Extracted data Start Marker

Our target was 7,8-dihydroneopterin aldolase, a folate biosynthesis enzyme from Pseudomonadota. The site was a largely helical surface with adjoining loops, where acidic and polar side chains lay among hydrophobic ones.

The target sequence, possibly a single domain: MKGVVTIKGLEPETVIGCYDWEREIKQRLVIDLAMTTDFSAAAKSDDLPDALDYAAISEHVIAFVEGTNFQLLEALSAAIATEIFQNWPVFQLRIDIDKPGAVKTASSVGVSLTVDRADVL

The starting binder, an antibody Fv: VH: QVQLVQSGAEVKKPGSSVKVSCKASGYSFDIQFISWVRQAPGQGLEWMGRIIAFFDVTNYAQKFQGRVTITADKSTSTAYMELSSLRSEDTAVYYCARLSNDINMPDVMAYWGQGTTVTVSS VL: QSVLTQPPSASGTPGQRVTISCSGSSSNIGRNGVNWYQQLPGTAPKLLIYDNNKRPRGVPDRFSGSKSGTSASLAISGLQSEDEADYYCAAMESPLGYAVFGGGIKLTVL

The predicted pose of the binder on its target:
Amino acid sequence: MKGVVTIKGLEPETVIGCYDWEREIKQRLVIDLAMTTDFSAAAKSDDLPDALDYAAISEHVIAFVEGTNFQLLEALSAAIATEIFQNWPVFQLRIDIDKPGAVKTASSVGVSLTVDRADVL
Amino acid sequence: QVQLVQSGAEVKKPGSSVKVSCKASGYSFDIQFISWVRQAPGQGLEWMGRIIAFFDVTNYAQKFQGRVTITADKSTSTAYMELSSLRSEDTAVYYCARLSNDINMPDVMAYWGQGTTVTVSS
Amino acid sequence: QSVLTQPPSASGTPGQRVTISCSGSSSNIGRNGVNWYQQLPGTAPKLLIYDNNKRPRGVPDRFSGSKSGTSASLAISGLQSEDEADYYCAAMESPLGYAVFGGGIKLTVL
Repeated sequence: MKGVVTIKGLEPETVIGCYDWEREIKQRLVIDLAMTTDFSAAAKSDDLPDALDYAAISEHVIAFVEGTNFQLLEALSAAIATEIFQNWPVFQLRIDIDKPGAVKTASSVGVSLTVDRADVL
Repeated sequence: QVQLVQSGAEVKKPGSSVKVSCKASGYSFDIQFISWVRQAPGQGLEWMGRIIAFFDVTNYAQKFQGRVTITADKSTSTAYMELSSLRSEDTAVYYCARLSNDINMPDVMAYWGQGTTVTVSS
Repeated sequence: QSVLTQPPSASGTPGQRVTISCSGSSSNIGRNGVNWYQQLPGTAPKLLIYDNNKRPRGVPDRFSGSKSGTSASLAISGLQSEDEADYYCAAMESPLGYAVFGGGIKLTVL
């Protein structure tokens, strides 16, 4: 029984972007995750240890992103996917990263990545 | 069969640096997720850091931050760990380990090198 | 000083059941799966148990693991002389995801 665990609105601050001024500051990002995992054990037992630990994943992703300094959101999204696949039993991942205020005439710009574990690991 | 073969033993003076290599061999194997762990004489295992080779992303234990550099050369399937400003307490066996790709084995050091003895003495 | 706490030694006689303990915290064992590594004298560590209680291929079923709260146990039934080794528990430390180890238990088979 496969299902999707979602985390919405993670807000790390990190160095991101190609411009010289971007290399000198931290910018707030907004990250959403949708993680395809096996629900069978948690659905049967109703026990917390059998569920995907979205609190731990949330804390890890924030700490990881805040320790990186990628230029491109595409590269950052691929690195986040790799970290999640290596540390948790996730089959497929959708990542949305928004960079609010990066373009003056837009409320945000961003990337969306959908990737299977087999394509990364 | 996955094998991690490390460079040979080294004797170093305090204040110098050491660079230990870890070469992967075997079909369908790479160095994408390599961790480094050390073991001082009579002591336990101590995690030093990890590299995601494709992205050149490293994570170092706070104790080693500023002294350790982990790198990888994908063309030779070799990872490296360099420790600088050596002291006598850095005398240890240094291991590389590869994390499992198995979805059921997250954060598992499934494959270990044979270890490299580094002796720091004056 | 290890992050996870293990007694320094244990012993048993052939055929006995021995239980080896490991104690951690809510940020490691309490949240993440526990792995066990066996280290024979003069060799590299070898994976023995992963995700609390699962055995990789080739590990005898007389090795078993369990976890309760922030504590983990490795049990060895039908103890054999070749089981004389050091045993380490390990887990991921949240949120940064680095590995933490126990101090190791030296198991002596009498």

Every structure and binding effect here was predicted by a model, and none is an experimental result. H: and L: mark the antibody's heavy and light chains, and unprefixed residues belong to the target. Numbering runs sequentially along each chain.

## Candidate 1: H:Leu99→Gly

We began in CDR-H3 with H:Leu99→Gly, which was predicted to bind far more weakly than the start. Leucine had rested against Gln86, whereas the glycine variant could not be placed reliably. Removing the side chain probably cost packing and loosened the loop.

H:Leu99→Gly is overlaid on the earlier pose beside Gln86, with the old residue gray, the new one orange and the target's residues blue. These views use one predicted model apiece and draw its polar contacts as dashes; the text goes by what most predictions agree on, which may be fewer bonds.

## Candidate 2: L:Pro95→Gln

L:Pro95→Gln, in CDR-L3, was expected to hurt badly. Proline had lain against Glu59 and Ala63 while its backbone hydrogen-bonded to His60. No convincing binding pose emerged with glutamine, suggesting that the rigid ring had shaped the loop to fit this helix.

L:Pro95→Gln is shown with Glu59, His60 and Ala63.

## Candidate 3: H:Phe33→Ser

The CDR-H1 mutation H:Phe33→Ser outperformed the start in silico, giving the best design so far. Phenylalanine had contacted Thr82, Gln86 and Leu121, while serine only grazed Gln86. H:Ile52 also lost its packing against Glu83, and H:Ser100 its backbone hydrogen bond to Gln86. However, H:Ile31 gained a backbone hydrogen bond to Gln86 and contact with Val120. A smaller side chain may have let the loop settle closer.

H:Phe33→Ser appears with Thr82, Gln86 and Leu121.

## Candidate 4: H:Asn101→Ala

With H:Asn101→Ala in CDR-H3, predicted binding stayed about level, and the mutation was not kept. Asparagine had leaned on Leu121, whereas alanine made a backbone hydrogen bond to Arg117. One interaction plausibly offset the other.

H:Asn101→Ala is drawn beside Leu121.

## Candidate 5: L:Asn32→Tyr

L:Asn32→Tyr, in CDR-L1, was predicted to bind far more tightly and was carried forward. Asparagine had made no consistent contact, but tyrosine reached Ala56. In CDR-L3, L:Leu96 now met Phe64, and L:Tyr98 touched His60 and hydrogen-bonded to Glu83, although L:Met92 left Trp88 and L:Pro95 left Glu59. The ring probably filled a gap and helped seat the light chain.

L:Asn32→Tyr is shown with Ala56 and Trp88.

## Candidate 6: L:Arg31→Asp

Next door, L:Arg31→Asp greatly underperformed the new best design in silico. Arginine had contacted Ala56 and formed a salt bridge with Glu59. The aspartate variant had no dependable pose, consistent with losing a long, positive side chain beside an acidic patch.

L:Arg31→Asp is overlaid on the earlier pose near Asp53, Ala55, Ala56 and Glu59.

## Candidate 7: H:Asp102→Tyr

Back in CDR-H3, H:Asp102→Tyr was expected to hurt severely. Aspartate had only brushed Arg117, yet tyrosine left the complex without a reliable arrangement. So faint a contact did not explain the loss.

Extracted data End Marker

**Instructions for the task:** Set down exactly the lines of the data above, beginning with the line that has "## Candidate 6: L:Arg31→Asp" and ending with the line that has "Next door, L:Arg31→Asp", and no others.

**Exercise solution:**
## Candidate 6: L:Arg31→Asp

Next door, L:Arg31→Asp greatly underperformed the new best design in silico. Arginine had contacted Ala56 and formed a salt bridge with Glu59. The aspartate variant had no dependable pose, consistent with losing a long, positive side chain beside an acidic patch.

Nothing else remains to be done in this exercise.